For a standard 20 MW to 50 MW semi-automated production line, a core team of two to three lead technicians is generally sufficient. One can focus on the ‘front end’ (stringing and lay-up) and another on the ‘back end’ (lamination and testing), with a third potentially acting as a line supervisor. The exact number of employees a solar factory needs will vary based on the level of automation.

Is this approach only viable for large-scale factories?

No, this strategy is highly effective for small to medium-sized enterprises. For an entrepreneur new to manufacturing, having an experienced team on the ground provides immense operational security and reduces the risk of costly early mistakes. It is a key part of the planning process when learning how to start a solar factory.

What are the challenges with visas and relocation?

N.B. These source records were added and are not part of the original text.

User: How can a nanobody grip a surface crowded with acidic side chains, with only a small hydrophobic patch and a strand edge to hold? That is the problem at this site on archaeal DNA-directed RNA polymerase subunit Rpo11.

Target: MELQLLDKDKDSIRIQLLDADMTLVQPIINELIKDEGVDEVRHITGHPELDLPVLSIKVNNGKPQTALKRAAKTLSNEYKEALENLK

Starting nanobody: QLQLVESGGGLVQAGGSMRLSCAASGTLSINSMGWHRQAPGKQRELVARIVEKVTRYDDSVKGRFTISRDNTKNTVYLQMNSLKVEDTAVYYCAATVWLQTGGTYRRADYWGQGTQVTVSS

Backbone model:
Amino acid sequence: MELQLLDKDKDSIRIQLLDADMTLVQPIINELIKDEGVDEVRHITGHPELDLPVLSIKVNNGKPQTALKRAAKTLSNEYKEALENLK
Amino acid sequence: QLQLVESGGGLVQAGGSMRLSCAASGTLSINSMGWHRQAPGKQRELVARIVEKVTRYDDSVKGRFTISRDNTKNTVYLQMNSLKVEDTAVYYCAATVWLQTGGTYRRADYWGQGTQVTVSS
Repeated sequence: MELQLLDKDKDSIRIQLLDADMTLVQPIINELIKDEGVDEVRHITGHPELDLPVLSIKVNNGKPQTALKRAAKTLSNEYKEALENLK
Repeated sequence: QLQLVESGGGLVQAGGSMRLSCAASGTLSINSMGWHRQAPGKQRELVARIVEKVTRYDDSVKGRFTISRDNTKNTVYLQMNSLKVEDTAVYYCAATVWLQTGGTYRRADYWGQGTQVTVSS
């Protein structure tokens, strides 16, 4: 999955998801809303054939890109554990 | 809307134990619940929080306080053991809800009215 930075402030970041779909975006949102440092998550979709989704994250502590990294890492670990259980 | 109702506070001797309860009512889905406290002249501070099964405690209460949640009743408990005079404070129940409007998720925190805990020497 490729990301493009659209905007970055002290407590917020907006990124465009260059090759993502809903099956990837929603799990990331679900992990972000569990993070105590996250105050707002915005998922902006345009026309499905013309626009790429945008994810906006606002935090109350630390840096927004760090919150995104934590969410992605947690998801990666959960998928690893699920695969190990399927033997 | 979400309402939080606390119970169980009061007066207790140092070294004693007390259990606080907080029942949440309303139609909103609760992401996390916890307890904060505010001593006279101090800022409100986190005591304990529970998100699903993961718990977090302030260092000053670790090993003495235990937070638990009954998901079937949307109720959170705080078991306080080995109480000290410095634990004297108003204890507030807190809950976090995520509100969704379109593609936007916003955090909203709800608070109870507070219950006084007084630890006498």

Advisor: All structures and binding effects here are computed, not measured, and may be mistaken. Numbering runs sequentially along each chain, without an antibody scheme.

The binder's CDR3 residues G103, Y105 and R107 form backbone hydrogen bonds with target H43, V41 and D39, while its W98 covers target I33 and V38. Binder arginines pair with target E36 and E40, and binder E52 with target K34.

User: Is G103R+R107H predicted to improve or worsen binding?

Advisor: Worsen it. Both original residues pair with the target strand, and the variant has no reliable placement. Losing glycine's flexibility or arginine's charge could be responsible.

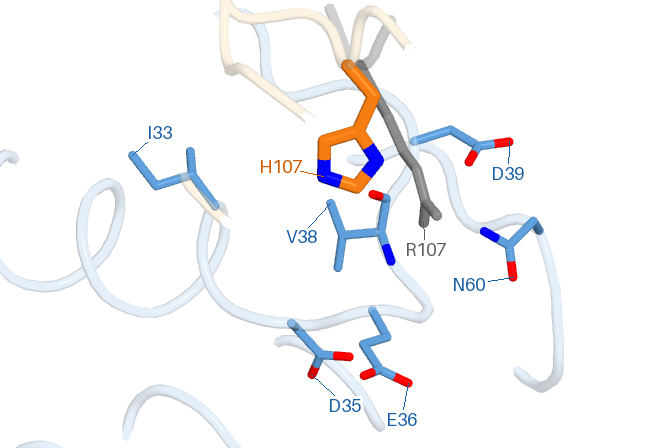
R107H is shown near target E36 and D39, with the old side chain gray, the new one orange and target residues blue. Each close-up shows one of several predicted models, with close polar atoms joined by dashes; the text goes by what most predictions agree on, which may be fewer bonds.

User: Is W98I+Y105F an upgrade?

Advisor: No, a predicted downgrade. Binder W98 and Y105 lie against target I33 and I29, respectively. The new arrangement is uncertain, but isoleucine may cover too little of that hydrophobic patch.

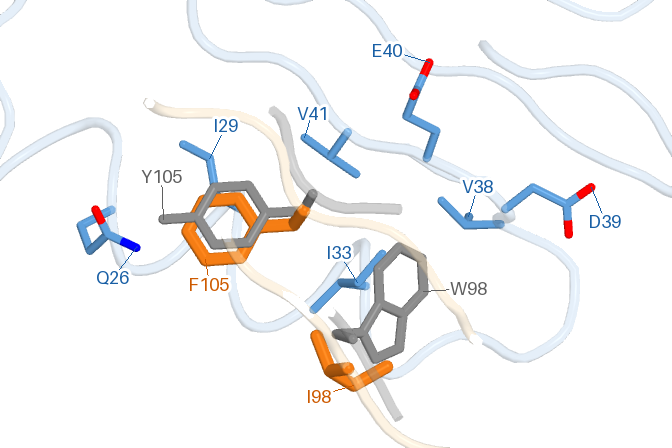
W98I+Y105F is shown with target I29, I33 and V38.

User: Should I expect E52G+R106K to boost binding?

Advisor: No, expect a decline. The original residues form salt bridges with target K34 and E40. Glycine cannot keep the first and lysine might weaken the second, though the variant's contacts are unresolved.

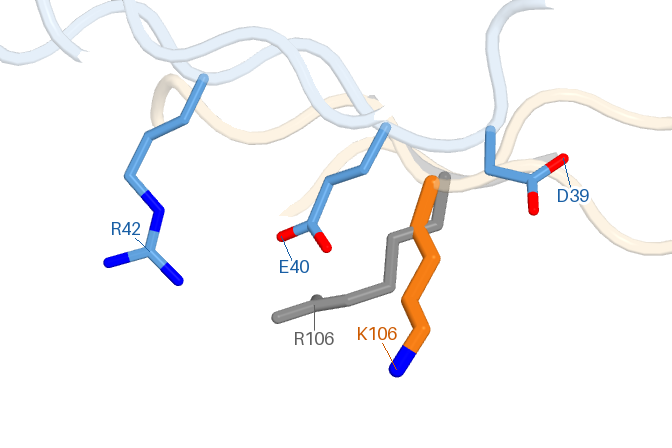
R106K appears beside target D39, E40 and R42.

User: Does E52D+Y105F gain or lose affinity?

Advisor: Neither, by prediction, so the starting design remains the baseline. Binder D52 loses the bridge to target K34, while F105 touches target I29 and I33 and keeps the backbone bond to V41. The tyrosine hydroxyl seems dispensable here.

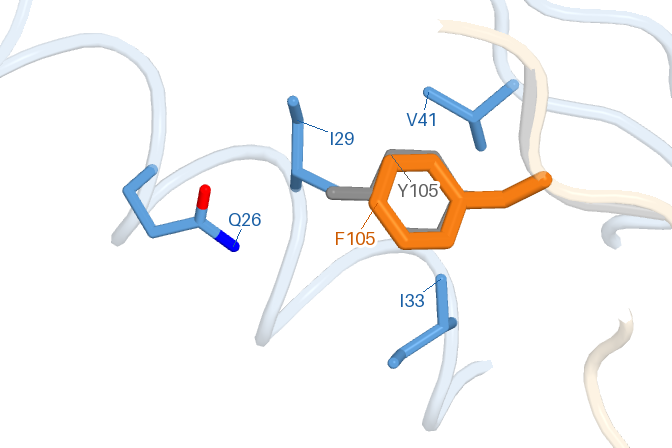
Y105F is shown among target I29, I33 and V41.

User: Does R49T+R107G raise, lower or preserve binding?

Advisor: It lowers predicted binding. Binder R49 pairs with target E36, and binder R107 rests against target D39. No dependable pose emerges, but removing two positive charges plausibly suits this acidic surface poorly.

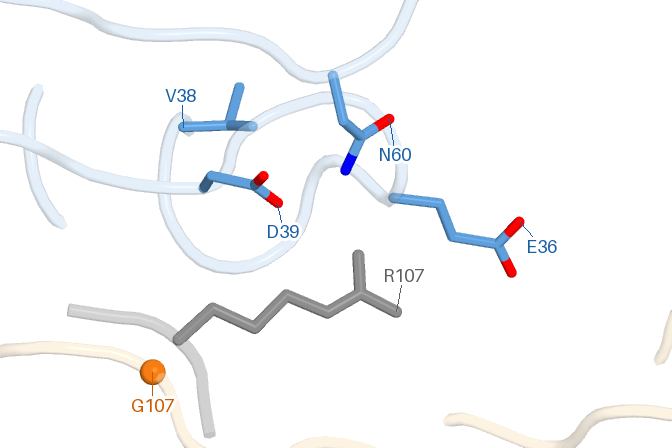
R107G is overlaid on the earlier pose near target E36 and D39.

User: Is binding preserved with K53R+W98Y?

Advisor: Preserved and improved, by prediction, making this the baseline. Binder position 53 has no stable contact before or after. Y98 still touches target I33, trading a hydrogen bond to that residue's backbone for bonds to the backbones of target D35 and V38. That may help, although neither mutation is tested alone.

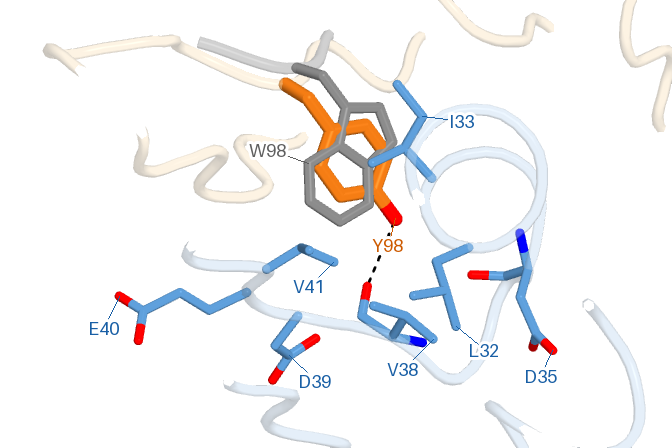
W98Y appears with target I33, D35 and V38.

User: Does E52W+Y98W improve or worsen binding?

Navigating work permits and international relocation requires professional planning. This is a standard business process that should be managed by legal and HR specialists. The key is to begin the process early to avoid delays in the project timeline.

Next Steps in Building Your Team

Finding the right people is as critical as choosing the right equipment. By thinking creatively about where to source talent, entrepreneurs can overcome one of the most common hurdles in launching a solar manufacturing business. The Danish wind sector represents just one example of an unconventional talent pool that can provide the foundational expertise needed to build a successful and profitable operation.

Further planning should involve creating a detailed staffing plan, defining roles, and outlining a comprehensive training schedule for the entire local workforce.